::: AVAILABLE DATA

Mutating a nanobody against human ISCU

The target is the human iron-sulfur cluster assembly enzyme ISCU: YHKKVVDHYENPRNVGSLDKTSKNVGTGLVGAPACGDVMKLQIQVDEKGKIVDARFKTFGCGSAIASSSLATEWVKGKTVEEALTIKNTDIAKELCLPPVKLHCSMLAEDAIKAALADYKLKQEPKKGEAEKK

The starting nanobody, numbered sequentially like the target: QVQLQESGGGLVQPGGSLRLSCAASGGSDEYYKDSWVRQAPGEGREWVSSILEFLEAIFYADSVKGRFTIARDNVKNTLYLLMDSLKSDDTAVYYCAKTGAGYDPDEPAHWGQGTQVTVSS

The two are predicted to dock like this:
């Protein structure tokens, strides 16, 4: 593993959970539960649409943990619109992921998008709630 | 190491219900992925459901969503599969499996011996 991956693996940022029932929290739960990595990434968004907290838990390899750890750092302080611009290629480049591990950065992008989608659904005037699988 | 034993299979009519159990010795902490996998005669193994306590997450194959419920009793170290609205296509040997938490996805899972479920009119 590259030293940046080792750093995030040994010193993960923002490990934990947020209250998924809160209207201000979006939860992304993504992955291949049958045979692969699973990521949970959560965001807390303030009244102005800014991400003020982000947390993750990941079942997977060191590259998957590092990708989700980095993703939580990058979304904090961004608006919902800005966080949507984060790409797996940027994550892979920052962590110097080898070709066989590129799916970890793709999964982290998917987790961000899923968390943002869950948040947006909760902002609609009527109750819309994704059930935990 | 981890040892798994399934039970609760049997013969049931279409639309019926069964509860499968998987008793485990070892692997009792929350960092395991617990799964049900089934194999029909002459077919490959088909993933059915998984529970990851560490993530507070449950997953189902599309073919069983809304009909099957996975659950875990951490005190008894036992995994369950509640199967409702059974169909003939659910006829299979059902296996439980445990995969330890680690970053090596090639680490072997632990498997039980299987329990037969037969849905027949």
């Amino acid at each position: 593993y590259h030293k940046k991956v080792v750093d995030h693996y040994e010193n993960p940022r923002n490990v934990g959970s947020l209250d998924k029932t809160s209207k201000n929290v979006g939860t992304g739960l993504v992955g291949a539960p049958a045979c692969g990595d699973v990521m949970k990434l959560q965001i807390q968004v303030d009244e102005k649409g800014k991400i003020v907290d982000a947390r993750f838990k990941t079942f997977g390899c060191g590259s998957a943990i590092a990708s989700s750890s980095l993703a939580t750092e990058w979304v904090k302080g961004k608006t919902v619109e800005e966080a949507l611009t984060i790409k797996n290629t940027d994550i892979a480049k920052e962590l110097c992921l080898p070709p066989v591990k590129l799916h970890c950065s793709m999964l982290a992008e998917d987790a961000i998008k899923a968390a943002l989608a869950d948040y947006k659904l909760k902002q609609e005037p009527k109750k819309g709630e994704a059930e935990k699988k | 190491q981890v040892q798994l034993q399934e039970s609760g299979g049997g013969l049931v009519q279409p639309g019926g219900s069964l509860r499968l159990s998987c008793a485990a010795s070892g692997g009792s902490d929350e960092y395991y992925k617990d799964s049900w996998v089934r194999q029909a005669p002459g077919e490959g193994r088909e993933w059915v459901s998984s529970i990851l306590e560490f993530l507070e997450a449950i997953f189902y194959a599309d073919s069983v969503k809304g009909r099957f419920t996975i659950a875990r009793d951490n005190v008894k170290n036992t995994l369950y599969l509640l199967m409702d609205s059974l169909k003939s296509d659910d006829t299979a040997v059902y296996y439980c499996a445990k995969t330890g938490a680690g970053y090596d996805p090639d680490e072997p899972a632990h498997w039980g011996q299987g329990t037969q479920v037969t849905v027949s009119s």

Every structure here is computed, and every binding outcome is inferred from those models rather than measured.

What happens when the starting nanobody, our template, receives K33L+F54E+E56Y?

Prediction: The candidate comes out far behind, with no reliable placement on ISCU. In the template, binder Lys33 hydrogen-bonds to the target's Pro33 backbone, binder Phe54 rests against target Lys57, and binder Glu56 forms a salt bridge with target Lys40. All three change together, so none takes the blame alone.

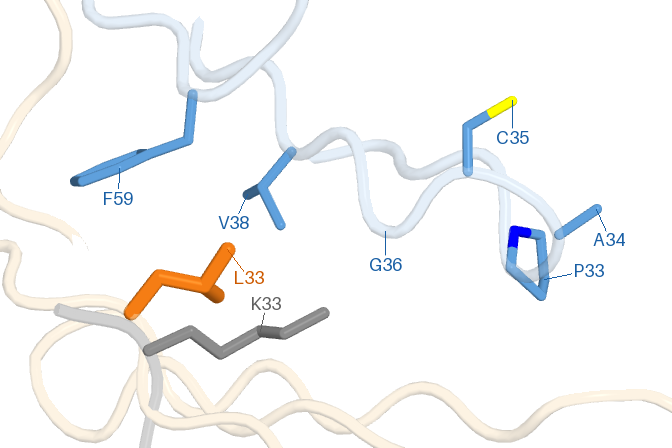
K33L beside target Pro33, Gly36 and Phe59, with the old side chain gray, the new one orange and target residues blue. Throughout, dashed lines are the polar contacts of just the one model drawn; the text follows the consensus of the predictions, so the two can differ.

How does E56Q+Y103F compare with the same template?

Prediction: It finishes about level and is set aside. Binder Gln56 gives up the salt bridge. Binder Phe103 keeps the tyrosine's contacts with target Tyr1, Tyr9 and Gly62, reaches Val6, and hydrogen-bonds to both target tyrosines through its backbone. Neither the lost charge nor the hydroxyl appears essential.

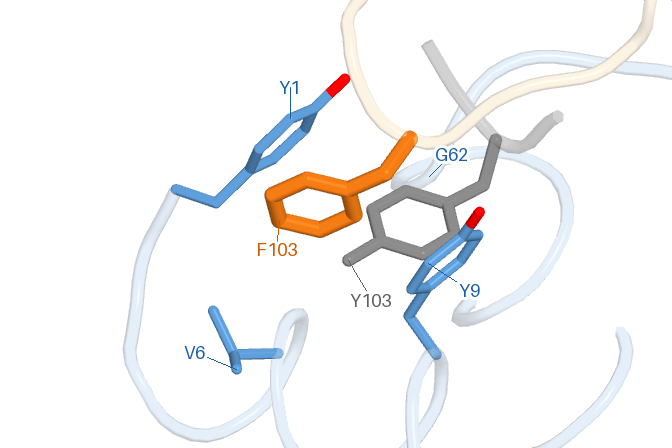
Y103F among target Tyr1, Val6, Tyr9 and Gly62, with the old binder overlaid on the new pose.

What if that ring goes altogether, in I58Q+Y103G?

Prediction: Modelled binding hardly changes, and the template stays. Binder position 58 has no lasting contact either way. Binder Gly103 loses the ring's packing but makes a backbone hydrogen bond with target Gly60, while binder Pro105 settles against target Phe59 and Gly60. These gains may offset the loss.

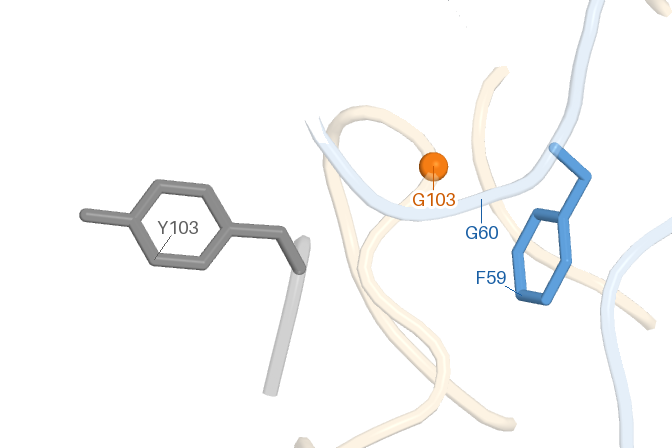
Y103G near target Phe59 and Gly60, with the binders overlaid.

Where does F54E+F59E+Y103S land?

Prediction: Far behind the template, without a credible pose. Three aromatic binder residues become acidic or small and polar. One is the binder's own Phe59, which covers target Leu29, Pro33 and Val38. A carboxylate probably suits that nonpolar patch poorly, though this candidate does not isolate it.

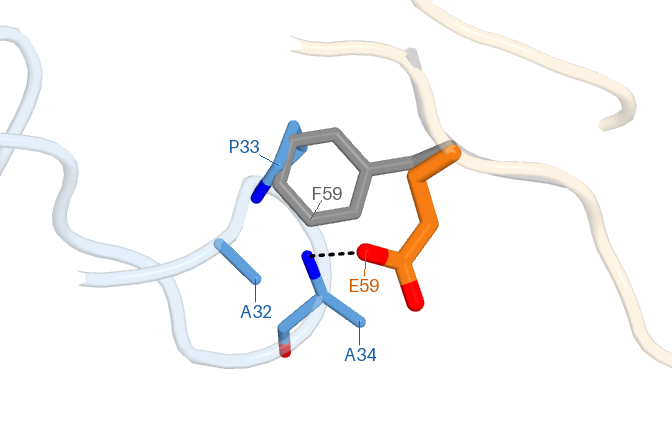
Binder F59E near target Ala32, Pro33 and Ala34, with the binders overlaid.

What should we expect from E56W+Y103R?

::::::

WHAT NEEDS TO BE DONE >>
Go through the data and gather every line that holds "near".

RESPONSE TO THE EXERCISE >>
Y103G near target Phe59 and Gly60, with the binders overlaid.
Binder F59E near target Ala32, Pro33 and Ala34, with the binders overlaid.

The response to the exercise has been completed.